-- WHAT IS EXPECTED --
Every record is to be copied unchanged, except that its pictures are removed.

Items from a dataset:
::::::::
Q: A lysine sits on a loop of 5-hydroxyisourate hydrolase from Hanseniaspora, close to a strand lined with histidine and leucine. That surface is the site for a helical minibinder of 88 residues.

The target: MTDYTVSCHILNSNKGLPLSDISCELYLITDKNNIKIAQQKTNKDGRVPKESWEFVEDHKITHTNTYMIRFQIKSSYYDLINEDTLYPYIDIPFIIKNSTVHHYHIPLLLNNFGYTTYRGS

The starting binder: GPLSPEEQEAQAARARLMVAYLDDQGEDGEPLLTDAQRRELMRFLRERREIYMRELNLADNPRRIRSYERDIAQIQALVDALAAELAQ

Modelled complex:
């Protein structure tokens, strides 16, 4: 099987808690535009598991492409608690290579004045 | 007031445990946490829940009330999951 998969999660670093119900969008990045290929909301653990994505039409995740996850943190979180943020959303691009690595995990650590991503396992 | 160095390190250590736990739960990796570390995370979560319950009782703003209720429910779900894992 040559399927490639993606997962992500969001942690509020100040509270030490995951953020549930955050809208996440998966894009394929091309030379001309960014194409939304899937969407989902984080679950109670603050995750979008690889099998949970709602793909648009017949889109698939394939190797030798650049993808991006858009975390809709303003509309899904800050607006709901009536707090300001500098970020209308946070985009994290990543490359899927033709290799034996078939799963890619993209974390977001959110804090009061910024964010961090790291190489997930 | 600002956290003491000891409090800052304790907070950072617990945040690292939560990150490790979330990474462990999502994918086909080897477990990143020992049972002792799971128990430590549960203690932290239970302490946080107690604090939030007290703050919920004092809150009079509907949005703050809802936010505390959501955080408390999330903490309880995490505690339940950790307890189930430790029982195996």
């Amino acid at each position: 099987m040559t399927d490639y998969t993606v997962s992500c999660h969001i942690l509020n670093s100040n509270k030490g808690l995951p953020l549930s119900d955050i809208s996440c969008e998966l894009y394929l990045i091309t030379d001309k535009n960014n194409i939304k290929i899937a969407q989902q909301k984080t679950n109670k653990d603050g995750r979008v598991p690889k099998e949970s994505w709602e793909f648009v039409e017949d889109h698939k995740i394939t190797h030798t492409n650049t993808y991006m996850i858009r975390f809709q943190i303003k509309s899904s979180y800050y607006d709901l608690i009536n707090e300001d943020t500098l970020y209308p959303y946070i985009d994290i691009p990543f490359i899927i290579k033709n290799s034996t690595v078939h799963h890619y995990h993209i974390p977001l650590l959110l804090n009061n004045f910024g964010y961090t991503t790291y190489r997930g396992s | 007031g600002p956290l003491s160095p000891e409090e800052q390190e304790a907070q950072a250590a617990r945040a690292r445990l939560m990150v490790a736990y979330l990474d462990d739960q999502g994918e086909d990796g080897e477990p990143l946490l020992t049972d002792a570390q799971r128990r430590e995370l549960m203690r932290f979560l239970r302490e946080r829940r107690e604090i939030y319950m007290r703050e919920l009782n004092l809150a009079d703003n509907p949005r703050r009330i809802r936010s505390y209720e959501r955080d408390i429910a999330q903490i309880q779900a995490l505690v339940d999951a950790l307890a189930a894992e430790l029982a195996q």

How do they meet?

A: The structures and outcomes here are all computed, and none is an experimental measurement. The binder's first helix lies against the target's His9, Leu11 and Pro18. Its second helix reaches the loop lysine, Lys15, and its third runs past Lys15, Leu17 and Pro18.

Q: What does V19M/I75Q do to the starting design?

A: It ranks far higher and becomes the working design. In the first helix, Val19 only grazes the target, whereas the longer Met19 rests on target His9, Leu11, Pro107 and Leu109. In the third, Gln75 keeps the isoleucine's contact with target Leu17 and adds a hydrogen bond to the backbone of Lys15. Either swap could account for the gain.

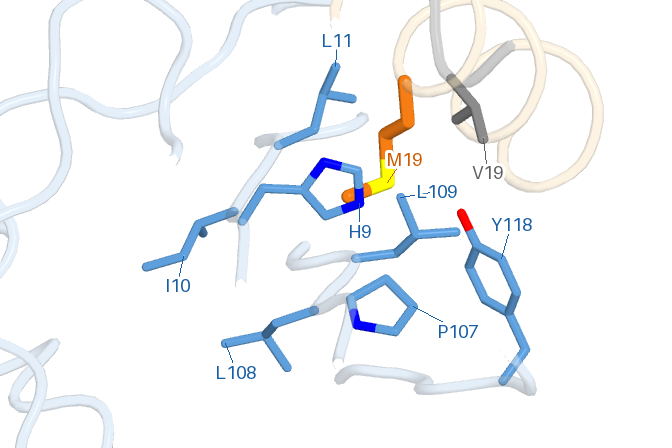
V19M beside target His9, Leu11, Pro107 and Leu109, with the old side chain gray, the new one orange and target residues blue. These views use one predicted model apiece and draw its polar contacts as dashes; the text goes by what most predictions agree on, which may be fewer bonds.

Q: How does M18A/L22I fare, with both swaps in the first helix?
::::::::
-- YOUR SOLUTION --
Q: A lysine sits on a loop of 5-hydroxyisourate hydrolase from Hanseniaspora, close to a strand lined with histidine and leucine. That surface is the site for a helical minibinder of 88 residues.

The target: MTDYTVSCHILNSNKGLPLSDISCELYLITDKNNIKIAQQKTNKDGRVPKESWEFVEDHKITHTNTYMIRFQIKSSYYDLINEDTLYPYIDIPFIIKNSTVHHYHIPLLLNNFGYTTYRGS

The starting binder: GPLSPEEQEAQAARARLMVAYLDDQGEDGEPLLTDAQRRELMRFLRERREIYMRELNLADNPRRIRSYERDIAQIQALVDALAAELAQ

Modelled complex:
């Protein structure tokens, strides 16, 4: 099987808690535009598991492409608690290579004045 | 007031445990946490829940009330999951 998969999660670093119900969008990045290929909301653990994505039409995740996850943190979180943020959303691009690595995990650590991503396992 | 160095390190250590736990739960990796570390995370979560319950009782703003209720429910779900894992 040559399927490639993606997962992500969001942690509020100040509270030490995951953020549930955050809208996440998966894009394929091309030379001309960014194409939304899937969407989902984080679950109670603050995750979008690889099998949970709602793909648009017949889109698939394939190797030798650049993808991006858009975390809709303003509309899904800050607006709901009536707090300001500098970020209308946070985009994290990543490359899927033709290799034996078939799963890619993209974390977001959110804090009061910024964010961090790291190489997930 | 600002956290003491000891409090800052304790907070950072617990945040690292939560990150490790979330990474462990999502994918086909080897477990990143020992049972002792799971128990430590549960203690932290239970302490946080107690604090939030007290703050919920004092809150009079509907949005703050809802936010505390959501955080408390999330903490309880995490505690339940950790307890189930430790029982195996």
């Amino acid at each position: 099987m040559t399927d490639y998969t993606v997962s992500c999660h969001i942690l509020n670093s100040n509270k030490g808690l995951p953020l549930s119900d955050i809208s996440c969008e998966l894009y394929l990045i091309t030379d001309k535009n960014n194409i939304k290929i899937a969407q989902q909301k984080t679950n109670k653990d603050g995750r979008v598991p690889k099998e949970s994505w709602e793909f648009v039409e017949d889109h698939k995740i394939t190797h030798t492409n650049t993808y991006m996850i858009r975390f809709q943190i303003k509309s899904s979180y800050y607006d709901l608690i009536n707090e300001d943020t500098l970020y209308p959303y946070i985009d994290i691009p990543f490359i899927i290579k033709n290799s034996t690595v078939h799963h890619y995990h993209i974390p977001l650590l959110l804090n009061n004045f910024g964010y961090t991503t790291y190489r997930g396992s | 007031g600002p956290l003491s160095p000891e409090e800052q390190e304790a907070q950072a250590a617990r945040a690292r445990l939560m990150v490790a736990y979330l990474d462990d739960q999502g994918e086909d990796g080897e477990p990143l946490l020992t049972d002792a570390q799971r128990r430590e995370l549960m203690r932290f979560l239970r302490e946080r829940r107690e604090i939030y319950m007290r703050e919920l009782n004092l809150a009079d703003n509907p949005r703050r009330i809802r936010s505390y209720e959501r955080d408390i429910a999330q903490i309880q779900a995490l505690v339940d999951a950790l307890a189930a894992e430790l029982a195996q």

How do they meet?

A: The structures and outcomes here are all computed, and none is an experimental measurement. The binder's first helix lies against the target's His9, Leu11 and Pro18. Its second helix reaches the loop lysine, Lys15, and its third runs past Lys15, Leu17 and Pro18.

Q: What does V19M/I75Q do to the starting design?

A: It ranks far higher and becomes the working design. In the first helix, Val19 only grazes the target, whereas the longer Met19 rests on target His9, Leu11, Pro107 and Leu109. In the third, Gln75 keeps the isoleucine's contact with target Leu17 and adds a hydrogen bond to the backbone of Lys15. Either swap could account for the gain.

V19M beside target His9, Leu11, Pro107 and Leu109, with the old side chain gray, the new one orange and target residues blue. These views use one predicted model apiece and draw its polar contacts as dashes; the text goes by what most predictions agree on, which may be fewer bonds.

Q: How does M18A/L22I fare, with both swaps in the first helix?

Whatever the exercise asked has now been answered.